Dal 6 febbraio al 26 ottobre, le Gallerie d’Italia, a Napoli, accolgono una nuova protagonista dell’arte contemporanea: David, scultura in gesso realizzata da Jago nel 2024. L’opera, collocata nell’atrio monumentale del museo di Intesa Sanpaolo, rappresenta un ponte tra la classicità e la contemporaneità, e racconta una storia di coraggio e rivalsa.
Indice dei contenuti
La forza delle reinterpretazione
David è una scultura che affonda le sue radici nell’iconografia classica, ma ne ribalta la prospettiva. L’opera raffigura una figura femminile fiera, armata di fionda e pietra, simboli della lotta e della resilienza. Jago riprende l’eroismo del David di Michelangelo, ma lo attualizza, restituendogli un significato nuovo, più inclusivo e contemporaneo. Il gesto della protagonista è sospeso nel tempo, pronto a colpire, evocando la tensione tra fragilità e potere. In questa narrazione rivisitata, la statua diventa un manifesto di riscatto, di sfida all’oppressione, una metafora della lotta quotidiana per l’affermazione del sé.
Dal Rione Sanità
L’opera arriva dalle sale dello Jago Museum, nato nel 2023 nella chiesa di Sant’Aspreno ai Crociferi, nel cuore del Rione Sanità. Questa zona di Napoli, ricca di storia e vitalità, è diventata il centro operativo dell’artista, grazie anche alla visione di Don Antonio Loffredo e al supporto di Intesa Sanpaolo. Lì Jago ha avviato un laboratorio artistico e sociale che fonde bellezza e inclusione, arte e comunità. Esporre David nel cuore delle Gallerie d’Italia significa anche raccontare un viaggio simbolico: da un quartiere popolare a un museo istituzionale, senza perdere la forza delle proprie origini.
Jago: scolpito nel tempo
Jacopo Cardillo, in arte Jago, è uno dei nomi più importanti dell’arte scultorea italiana contemporanea. Jacopo è nato nel 1987, e ha saputo fondere le tecniche classiche del marmo con una comunicazione moderna, fatta di social network e performance pubbliche. Dalla Biennale di Venezia alla Stazione Spaziale Internazionale, passando per le installazioni nelle piazze italiane e negli emirati, le sue opere affrontano temi universali con un linguaggio accessibile e potente.

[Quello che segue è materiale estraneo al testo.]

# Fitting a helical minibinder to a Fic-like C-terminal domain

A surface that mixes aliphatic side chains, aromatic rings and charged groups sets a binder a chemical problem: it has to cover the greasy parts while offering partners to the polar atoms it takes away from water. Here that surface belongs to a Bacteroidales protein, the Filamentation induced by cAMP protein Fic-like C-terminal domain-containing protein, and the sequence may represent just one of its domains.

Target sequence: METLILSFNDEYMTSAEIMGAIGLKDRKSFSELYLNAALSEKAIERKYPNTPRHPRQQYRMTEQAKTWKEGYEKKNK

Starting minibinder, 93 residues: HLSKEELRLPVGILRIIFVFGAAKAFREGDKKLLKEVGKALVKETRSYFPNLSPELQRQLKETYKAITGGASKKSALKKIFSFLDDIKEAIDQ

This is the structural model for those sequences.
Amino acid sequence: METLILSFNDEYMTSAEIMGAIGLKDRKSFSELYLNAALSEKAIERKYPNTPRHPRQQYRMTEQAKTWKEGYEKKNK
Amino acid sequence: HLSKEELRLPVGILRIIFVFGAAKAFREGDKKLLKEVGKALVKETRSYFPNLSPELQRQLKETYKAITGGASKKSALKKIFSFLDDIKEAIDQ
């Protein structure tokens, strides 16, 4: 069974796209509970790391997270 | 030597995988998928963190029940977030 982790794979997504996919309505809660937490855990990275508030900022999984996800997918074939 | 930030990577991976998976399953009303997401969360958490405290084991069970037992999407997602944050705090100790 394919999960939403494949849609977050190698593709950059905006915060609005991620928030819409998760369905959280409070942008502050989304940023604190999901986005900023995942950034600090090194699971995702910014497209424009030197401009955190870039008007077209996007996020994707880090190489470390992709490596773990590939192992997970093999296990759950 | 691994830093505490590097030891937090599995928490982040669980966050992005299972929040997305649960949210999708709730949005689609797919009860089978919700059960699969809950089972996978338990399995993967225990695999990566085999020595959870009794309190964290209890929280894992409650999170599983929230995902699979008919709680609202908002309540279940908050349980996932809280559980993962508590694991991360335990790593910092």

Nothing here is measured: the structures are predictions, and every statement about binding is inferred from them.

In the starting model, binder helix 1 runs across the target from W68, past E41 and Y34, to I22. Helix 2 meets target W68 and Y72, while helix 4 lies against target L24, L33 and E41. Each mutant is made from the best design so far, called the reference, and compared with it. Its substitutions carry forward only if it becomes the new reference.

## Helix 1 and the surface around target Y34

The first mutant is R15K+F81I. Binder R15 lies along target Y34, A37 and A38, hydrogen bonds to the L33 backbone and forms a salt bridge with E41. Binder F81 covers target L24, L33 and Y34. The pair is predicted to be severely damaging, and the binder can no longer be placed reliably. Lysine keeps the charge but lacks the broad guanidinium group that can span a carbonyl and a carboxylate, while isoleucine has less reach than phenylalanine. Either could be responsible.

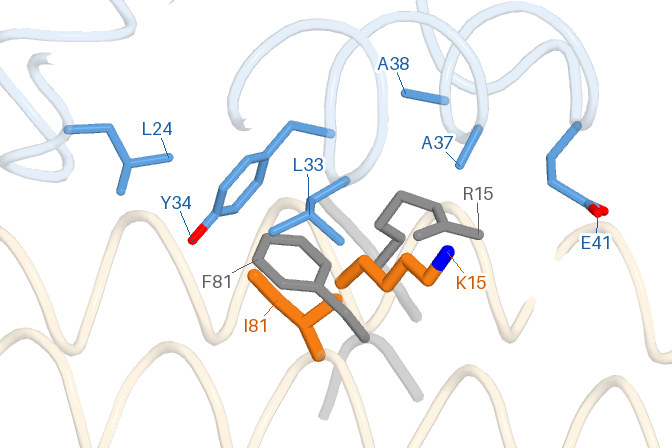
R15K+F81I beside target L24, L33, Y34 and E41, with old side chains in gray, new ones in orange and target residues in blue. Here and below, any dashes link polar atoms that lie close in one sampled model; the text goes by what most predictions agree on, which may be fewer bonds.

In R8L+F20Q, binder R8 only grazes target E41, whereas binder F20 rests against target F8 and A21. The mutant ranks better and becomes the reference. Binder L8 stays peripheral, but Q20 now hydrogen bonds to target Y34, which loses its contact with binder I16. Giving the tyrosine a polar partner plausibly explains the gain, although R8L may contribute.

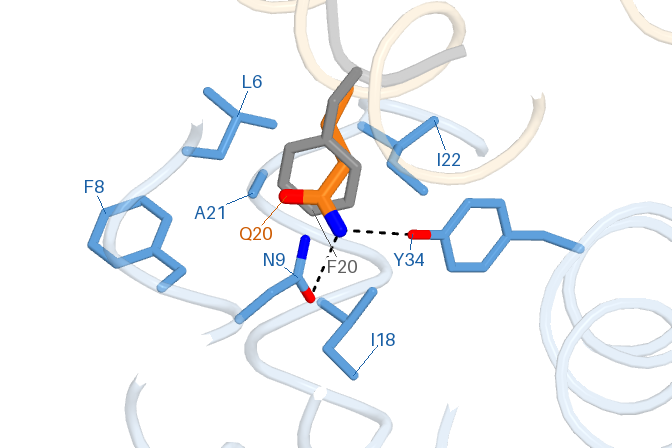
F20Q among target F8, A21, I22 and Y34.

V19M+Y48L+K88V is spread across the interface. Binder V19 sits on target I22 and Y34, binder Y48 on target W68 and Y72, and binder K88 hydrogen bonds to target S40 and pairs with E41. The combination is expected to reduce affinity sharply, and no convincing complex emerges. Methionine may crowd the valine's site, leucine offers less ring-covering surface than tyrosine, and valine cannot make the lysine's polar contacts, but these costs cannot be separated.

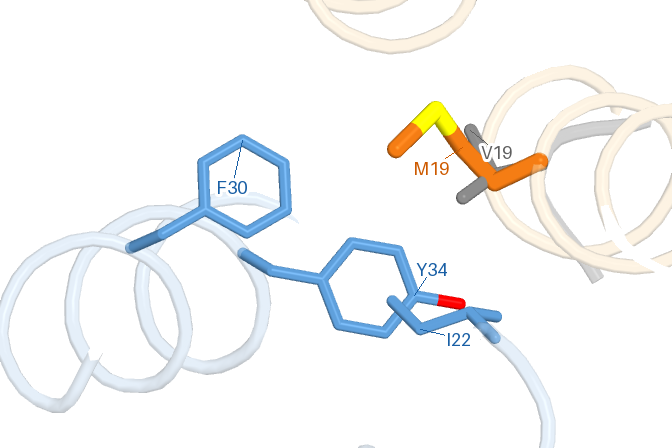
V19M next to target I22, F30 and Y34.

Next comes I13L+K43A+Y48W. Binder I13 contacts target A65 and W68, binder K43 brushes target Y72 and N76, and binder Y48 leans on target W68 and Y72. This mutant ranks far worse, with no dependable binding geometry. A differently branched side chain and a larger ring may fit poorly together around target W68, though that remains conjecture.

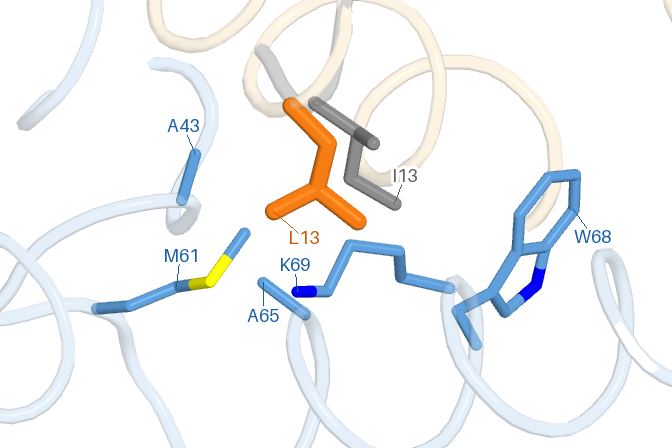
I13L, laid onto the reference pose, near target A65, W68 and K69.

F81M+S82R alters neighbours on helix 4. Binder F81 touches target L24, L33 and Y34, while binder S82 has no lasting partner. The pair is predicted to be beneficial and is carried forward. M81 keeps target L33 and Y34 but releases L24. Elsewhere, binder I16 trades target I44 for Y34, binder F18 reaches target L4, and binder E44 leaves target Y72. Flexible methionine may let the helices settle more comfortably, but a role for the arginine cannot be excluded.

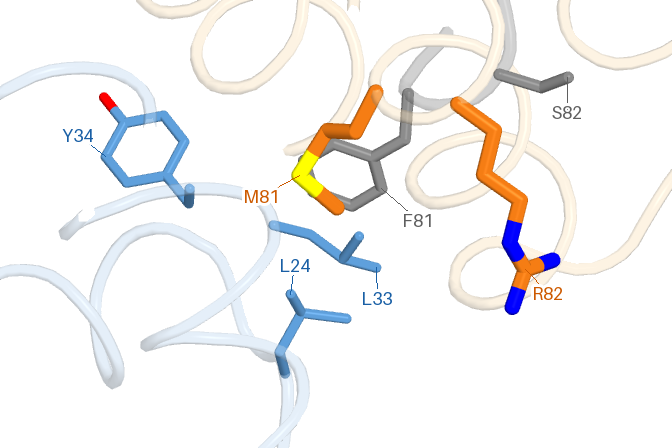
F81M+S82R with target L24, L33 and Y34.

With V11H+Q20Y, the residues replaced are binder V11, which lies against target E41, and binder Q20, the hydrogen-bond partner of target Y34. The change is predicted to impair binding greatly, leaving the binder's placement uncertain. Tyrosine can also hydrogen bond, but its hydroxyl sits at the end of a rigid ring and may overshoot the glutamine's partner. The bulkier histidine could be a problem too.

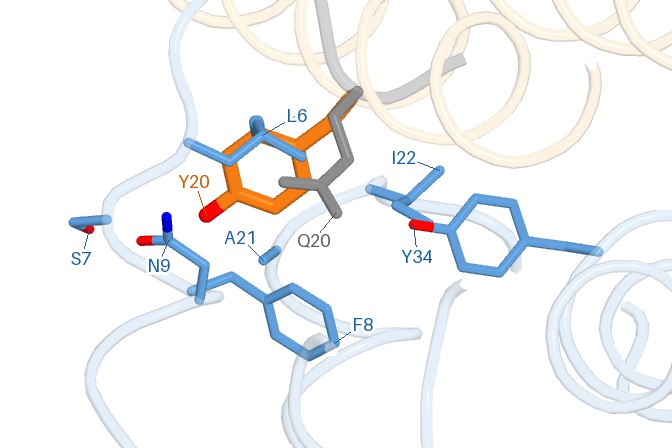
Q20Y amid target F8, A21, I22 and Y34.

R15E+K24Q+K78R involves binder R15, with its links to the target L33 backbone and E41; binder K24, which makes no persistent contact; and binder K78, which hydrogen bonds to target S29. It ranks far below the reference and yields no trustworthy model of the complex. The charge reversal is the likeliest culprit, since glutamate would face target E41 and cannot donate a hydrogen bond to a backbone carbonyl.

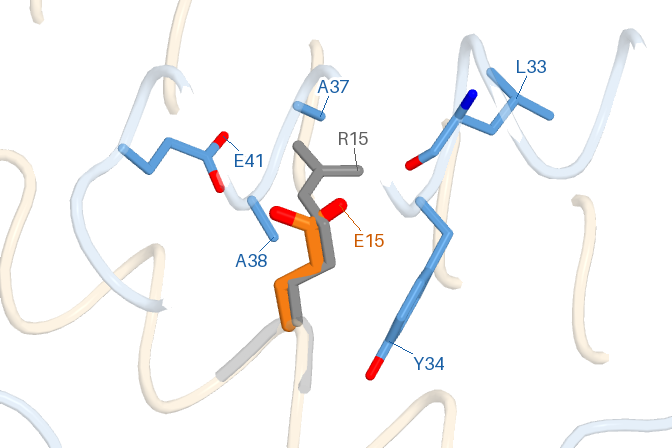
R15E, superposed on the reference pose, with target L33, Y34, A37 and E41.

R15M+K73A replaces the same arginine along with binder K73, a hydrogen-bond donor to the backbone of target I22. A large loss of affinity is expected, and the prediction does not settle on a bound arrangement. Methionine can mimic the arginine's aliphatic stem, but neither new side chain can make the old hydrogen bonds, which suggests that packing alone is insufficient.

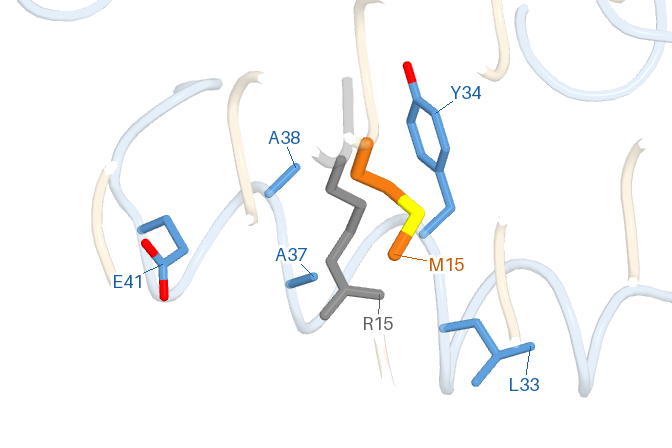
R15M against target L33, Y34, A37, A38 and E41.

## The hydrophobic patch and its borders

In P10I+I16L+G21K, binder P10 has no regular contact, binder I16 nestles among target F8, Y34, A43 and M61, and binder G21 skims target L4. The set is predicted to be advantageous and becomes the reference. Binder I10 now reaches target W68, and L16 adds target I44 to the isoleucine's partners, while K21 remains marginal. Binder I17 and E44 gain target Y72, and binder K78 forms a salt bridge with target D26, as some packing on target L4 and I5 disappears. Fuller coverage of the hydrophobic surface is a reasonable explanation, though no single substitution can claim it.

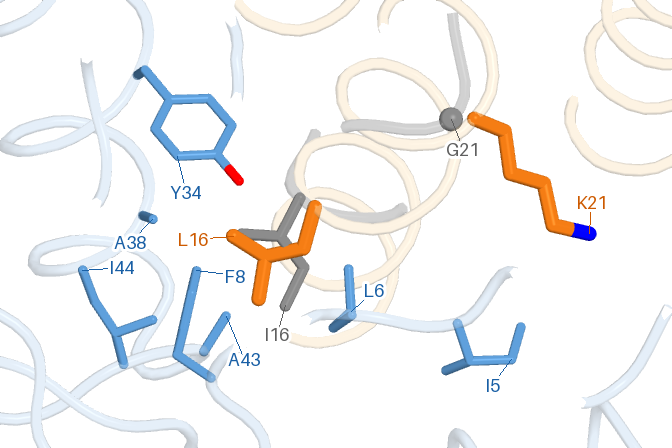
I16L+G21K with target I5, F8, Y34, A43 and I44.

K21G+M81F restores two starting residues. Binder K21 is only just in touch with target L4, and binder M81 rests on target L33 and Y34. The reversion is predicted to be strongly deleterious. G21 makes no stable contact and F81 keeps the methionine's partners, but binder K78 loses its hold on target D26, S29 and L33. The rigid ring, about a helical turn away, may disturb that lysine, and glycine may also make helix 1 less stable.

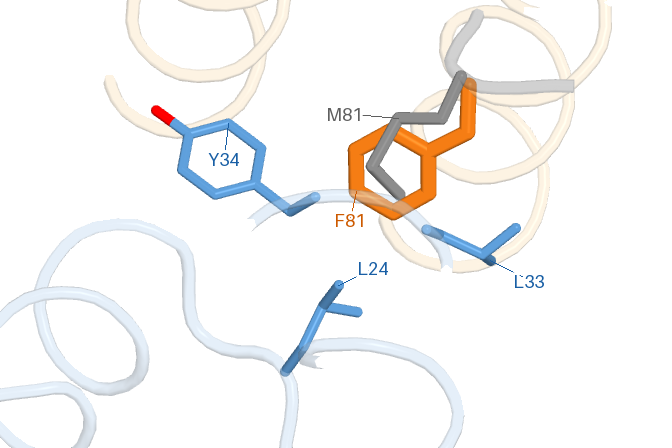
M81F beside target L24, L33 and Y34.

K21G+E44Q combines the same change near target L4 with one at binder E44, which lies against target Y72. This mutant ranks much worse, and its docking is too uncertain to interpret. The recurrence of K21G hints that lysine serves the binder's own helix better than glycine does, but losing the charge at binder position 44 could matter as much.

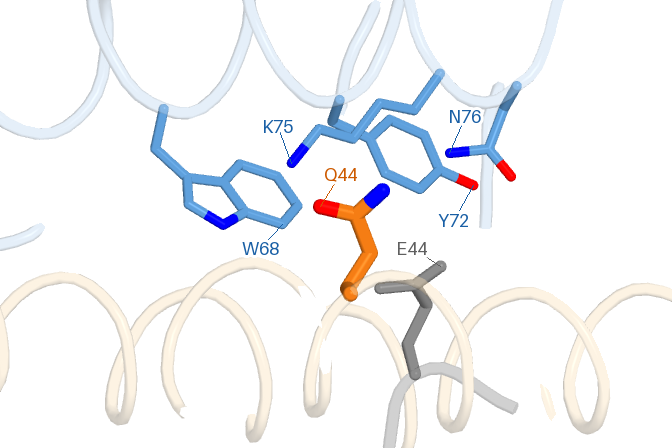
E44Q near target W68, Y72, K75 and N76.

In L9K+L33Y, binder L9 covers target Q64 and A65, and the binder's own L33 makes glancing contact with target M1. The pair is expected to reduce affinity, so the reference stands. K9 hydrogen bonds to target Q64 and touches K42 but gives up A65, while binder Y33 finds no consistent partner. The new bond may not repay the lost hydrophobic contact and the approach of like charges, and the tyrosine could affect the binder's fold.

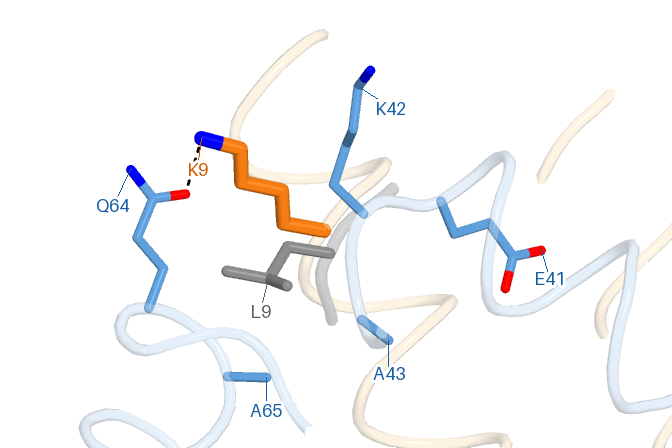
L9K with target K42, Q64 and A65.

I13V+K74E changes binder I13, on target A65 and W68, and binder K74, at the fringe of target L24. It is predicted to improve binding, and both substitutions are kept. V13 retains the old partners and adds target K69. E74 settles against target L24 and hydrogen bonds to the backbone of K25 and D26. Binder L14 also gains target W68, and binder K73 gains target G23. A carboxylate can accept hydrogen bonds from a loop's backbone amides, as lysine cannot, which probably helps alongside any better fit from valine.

La presenza di David alle Gallerie d’Italia di Napoli non è solo un’occasione per ammirare un’opera d’arte: è un invito a riflettere sulla forza dell’identità, sul valore della resilienza e sulla capacità dell’arte di parlare a tutti. Il lavoro di Jago si conferma come uno strumento potente di narrazione collettiva e trasformazione culturale. Un appuntamento imperdibile per chi ama l’arte e crede nella sua capacità di cambiare il mondo, un colpo di fionda che lascia il segno.